Substitute $2.0\text{s}$ for $t$ a in $r_f=5.00t\widehat{\text{i}}+1.50t^2\widehat{\text{j}}$ equation to find $x_f$ and $y_f$.

  $\begin{array}{c}{\overrightarrow{\text{r}}}_f=\left(5.00\right)\left(2.00\text{s}\right)\widehat{\text{i}}+\left(1.50\right){\left(2.00\text{s}\right)}^2\widehat{\text{j}}\\ \text{=10}\text{.00}\widehat{\text{i}}+6.00\widehat{\text{j}}\end{array}$

So compare the above value with (III) to get $x_f$ and $y_f$,

  $x_f=10.0\text{m}$

  $y_f=6.0\text{m}$

Therefore, the coordinates of the particle at $t=2.00\text{s}$ is $x_f=10.0\text{m, }{y}_f=6.00\text{m}$.

To determine

The speed of the particle at $t=2.00\text{s}$.

Answer to Problem 3P

The speed of the particle at $t=2.00\text{s}$ is $7.81\text{m/s}$.

Explanation of Solution

Write the expression for the speed of the particle at time $t$.

  ${\overrightarrow{\text{v}}}_f={\overrightarrow{\text{v}}}_i+\overrightarrow{\text{a}}t$        (IV)

Write the final speed of the particle.

    $v_f=\sqrt{v_{xf}^2+v_{yf}^2}$        (V)

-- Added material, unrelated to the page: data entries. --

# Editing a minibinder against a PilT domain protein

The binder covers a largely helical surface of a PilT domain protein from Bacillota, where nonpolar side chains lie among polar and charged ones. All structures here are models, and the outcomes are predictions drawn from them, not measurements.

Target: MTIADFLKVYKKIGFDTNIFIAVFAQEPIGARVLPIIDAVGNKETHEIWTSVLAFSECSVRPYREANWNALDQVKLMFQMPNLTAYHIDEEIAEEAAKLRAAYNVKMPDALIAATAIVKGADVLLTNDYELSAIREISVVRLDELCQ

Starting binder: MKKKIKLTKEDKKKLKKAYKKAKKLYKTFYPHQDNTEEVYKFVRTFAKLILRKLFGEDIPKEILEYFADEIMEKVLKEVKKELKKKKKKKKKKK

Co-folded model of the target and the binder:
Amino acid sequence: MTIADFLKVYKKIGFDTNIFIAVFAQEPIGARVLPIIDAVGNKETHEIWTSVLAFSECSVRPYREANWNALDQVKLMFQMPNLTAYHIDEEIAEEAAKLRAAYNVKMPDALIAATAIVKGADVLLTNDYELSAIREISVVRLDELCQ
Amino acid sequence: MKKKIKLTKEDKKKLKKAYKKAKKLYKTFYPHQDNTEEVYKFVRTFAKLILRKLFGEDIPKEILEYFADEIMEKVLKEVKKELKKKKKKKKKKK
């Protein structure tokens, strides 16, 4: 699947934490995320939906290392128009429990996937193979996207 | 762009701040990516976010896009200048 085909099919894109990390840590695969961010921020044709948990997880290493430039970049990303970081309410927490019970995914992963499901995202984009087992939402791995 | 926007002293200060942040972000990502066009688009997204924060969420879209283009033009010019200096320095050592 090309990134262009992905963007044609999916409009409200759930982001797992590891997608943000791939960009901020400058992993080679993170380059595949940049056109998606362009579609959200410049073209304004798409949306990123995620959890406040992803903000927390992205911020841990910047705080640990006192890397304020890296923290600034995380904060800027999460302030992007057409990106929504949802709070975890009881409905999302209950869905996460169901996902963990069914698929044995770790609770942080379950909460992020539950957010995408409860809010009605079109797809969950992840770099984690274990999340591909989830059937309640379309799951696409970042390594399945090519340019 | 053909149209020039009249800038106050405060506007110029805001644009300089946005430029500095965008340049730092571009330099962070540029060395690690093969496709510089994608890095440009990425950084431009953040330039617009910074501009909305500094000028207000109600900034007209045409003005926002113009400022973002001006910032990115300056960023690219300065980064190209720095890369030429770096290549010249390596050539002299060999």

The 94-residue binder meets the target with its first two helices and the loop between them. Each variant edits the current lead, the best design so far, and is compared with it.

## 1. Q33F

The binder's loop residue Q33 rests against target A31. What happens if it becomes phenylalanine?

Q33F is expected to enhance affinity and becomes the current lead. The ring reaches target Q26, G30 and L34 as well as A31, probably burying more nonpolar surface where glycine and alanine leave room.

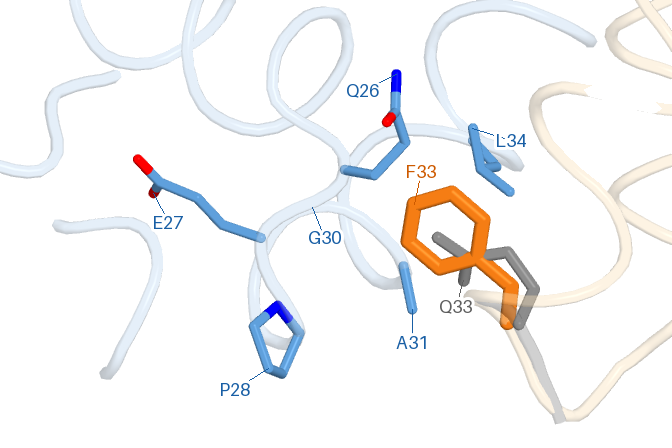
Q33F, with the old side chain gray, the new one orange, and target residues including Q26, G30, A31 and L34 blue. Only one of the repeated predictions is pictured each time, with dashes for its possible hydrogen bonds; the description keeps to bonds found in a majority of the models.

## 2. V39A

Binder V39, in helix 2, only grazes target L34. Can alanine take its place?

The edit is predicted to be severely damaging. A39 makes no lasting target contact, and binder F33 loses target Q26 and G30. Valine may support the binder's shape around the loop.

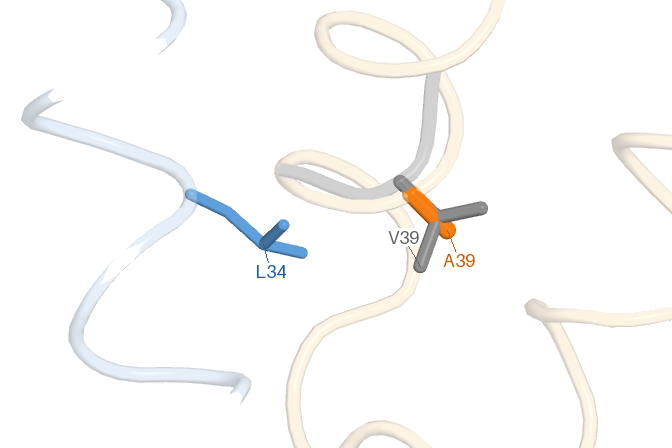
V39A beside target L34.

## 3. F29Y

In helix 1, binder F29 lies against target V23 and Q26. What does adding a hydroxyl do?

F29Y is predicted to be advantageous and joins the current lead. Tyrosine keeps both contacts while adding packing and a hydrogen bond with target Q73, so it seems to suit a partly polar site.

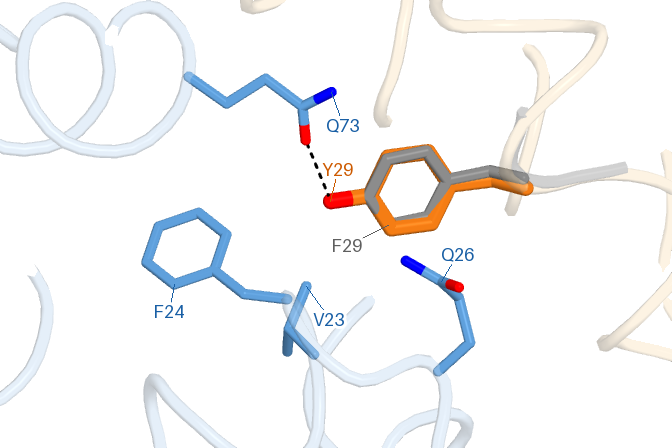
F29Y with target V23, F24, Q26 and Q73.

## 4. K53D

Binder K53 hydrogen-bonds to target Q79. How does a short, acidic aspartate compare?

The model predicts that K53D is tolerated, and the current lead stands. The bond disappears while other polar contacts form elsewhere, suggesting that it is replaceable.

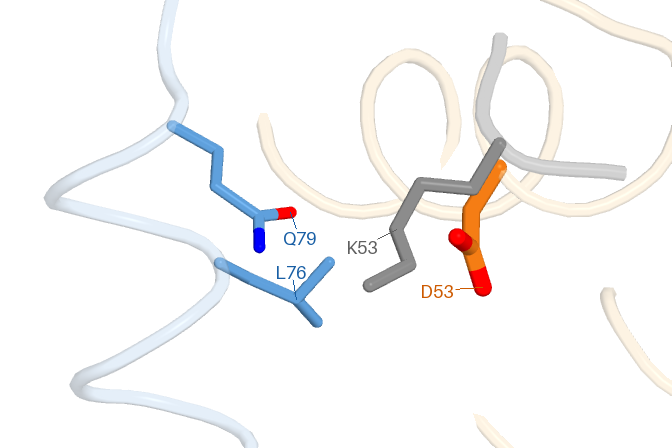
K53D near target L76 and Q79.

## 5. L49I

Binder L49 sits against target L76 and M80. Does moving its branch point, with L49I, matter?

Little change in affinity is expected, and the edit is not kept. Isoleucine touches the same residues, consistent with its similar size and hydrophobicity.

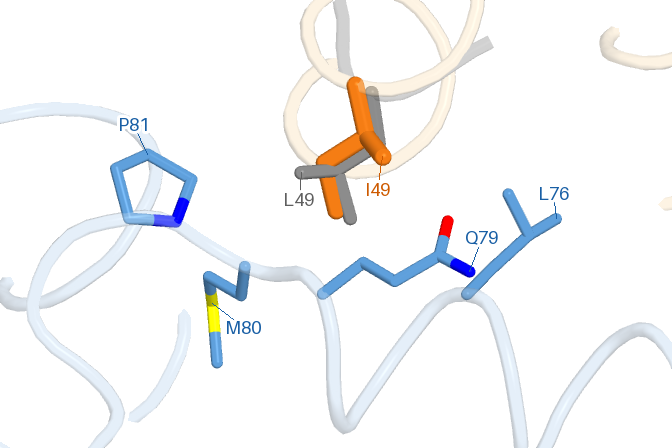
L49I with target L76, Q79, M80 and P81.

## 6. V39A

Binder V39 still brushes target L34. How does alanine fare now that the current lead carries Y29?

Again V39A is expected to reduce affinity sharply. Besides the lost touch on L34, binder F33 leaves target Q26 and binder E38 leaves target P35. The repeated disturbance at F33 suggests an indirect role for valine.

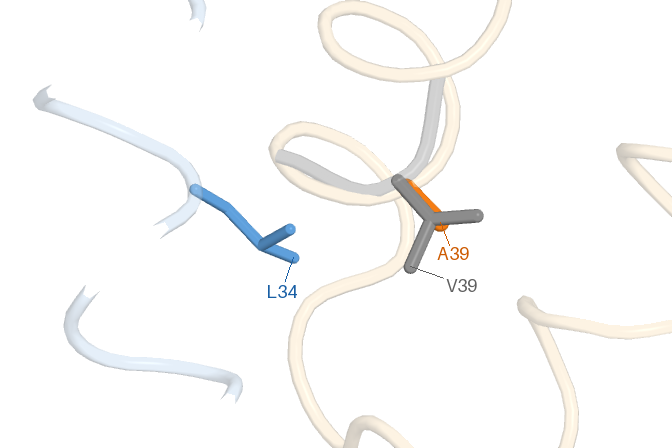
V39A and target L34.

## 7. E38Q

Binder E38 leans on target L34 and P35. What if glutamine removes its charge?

Here, $v_{xf}$ is the speed at $x$ component and $v_{yf}$ is the speed at $y$ component.

Conclusion:

Substitute $3.00\widehat{j}{\text{m/s}}^2$ for $\overrightarrow{\text{a}}$ and $5.00\widehat{\text{i}}\text{ m/s}$ for ${\overrightarrow{\text{v}}}_i$ in (IV) to find ${\overrightarrow{\text{v}}}_f$,

  $\begin{array}{c}{\overrightarrow{\text{v}}}_f=\left(5.00\text{m/s}\right)\widehat{\text{i}}+\left(3.00\text{m/s}\right)\left(2.00\text{s}\right)\widehat{\text{j}}\\ \text{=}\left(\text{5}\text{.00}\widehat{\text{i}}+6.00\widehat{\text{j}}\right)\text{m/s}\end{array}$

Substitute $5.00\widehat{\text{i}}\text{m/s}$ for $v_{xf}$ and $6.00\widehat{\text{j}}\text{ m/s}$ for $v_{yf}$ in (V) to find ${\overrightarrow{\text{v}}}_f$,

    $\begin{array}{c}{v}_f=\sqrt{{\left(5.00\widehat{\text{i}}\text{m/s}\right)}^2+{\left(6.00\widehat{\text{j}}\text{ m/s}\right)}^2}\\ =7.81\text{m/s}\end{array}$

Therefore, the speed of the particle at $t=2.00\text{s}$ is $7.81\text{m/s}$.